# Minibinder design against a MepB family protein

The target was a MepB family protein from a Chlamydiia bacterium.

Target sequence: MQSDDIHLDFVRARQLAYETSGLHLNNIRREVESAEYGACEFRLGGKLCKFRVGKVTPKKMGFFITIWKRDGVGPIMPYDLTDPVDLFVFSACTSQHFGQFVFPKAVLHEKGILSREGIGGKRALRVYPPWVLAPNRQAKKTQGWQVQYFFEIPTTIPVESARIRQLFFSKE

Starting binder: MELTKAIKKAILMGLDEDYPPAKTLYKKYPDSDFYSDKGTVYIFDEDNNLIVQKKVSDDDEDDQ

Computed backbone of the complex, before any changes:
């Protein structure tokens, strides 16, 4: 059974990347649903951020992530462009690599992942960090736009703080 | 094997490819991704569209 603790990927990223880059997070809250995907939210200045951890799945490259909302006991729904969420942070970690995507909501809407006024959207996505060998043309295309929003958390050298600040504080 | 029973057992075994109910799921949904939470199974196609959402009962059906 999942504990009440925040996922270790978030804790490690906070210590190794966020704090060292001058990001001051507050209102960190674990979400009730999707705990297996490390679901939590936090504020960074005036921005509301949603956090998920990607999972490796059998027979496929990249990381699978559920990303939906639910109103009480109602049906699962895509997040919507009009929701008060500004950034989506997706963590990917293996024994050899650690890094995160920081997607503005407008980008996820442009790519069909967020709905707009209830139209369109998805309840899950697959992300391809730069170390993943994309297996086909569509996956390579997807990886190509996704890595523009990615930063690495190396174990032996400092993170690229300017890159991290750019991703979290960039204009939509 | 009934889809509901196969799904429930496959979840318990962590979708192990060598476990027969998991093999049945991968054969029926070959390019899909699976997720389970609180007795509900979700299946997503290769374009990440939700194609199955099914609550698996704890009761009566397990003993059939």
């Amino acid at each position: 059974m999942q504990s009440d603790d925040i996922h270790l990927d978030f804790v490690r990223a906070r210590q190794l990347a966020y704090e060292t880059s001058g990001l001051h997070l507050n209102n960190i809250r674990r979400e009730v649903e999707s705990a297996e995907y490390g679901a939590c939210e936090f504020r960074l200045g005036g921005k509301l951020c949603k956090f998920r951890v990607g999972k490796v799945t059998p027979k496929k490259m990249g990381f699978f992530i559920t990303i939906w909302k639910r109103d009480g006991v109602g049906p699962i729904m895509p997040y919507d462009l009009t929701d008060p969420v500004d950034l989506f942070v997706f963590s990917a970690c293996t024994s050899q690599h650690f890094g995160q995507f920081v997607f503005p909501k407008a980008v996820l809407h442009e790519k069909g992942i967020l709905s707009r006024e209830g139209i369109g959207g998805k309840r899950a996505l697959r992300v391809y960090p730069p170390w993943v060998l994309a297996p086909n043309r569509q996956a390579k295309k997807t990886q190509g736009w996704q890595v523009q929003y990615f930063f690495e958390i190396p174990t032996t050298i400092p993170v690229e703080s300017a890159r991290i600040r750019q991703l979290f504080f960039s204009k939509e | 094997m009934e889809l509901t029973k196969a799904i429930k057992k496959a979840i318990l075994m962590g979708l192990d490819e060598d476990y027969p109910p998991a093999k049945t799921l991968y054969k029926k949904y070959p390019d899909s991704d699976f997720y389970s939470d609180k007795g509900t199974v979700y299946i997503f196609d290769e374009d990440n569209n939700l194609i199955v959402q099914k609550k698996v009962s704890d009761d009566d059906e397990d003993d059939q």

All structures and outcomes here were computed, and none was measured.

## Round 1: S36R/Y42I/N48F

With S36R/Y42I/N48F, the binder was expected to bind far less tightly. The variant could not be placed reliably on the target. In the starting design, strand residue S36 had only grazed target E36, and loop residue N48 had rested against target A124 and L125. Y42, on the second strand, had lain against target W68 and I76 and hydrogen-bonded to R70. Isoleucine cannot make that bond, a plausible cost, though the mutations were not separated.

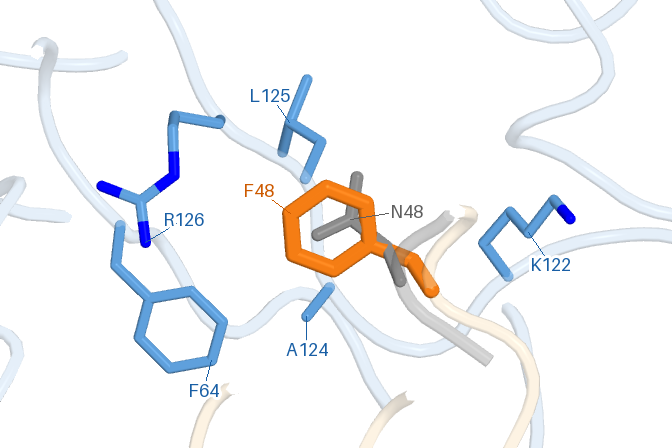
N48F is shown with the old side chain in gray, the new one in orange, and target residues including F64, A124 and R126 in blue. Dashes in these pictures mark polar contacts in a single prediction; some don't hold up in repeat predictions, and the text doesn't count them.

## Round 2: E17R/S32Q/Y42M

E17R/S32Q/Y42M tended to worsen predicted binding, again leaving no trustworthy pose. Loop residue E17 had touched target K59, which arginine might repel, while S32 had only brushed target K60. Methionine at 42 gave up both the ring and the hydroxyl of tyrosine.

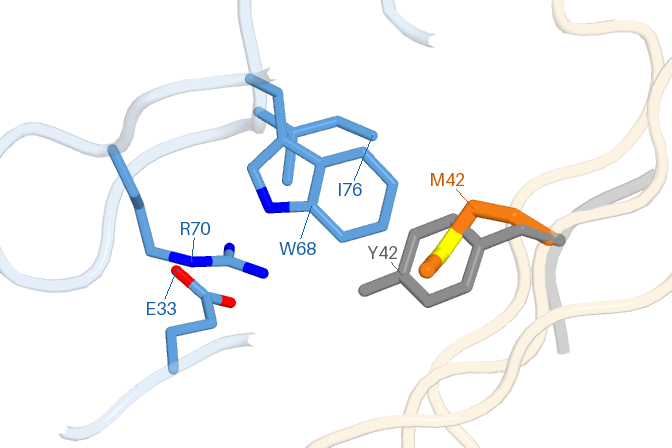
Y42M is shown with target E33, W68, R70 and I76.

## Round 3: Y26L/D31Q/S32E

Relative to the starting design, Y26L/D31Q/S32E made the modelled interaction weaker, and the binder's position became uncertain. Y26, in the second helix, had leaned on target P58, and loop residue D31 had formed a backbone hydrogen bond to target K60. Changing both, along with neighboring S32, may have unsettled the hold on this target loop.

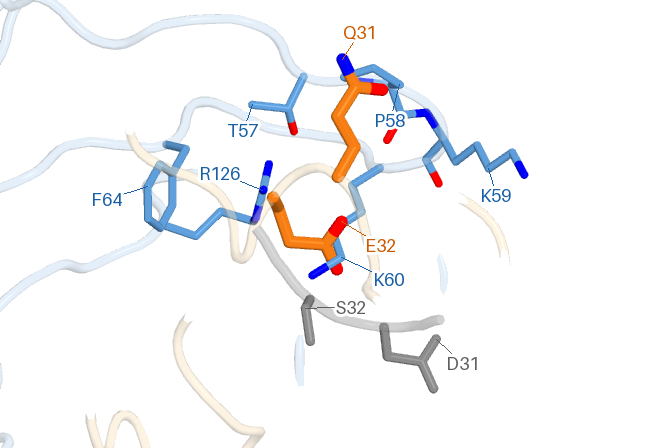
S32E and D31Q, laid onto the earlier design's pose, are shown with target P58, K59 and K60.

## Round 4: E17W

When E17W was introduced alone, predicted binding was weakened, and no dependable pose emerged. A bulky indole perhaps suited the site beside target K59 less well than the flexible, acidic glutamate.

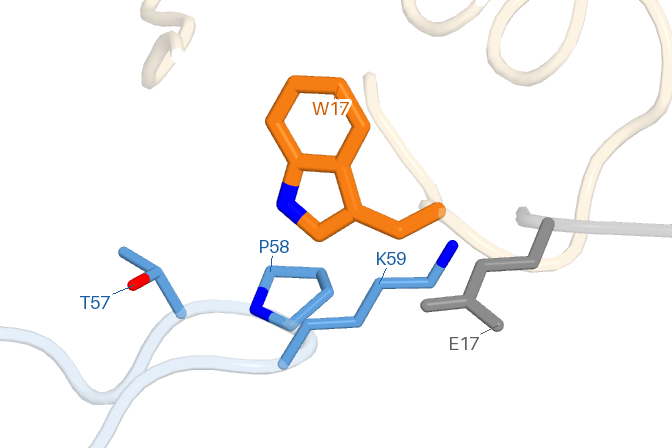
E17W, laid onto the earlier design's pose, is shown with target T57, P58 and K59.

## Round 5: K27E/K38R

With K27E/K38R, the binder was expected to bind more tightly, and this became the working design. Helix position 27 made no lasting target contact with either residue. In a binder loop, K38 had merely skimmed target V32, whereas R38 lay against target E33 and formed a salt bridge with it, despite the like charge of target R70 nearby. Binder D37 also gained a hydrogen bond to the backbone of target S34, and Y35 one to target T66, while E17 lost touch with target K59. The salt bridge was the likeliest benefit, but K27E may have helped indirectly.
------------
=== TASK DESCRIPTION ===
In the entries above, find the line containing "When E17W was"; transcribe exactly that line and every line after it through the end, and only those, omitting pictures.

=== SOLUTION FOR THIS TASK ===
When E17W was introduced alone, predicted binding was weakened, and no dependable pose emerged. A bulky indole perhaps suited the site beside target K59 less well than the flexible, acidic glutamate.

E17W, laid onto the earlier design's pose, is shown with target T57, P58 and K59.

## Round 5: K27E/K38R

With K27E/K38R, the binder was expected to bind more tightly, and this became the working design. Helix position 27 made no lasting target contact with either residue. In a binder loop, K38 had merely skimmed target V32, whereas R38 lay against target E33 and formed a salt bridge with it, despite the like charge of target R70 nearby. Binder D37 also gained a hydrogen bond to the backbone of target S34, and Y35 one to target T66, while E17 lost touch with target K59. The salt bridge was the likeliest benefit, but K27E may have helped indirectly.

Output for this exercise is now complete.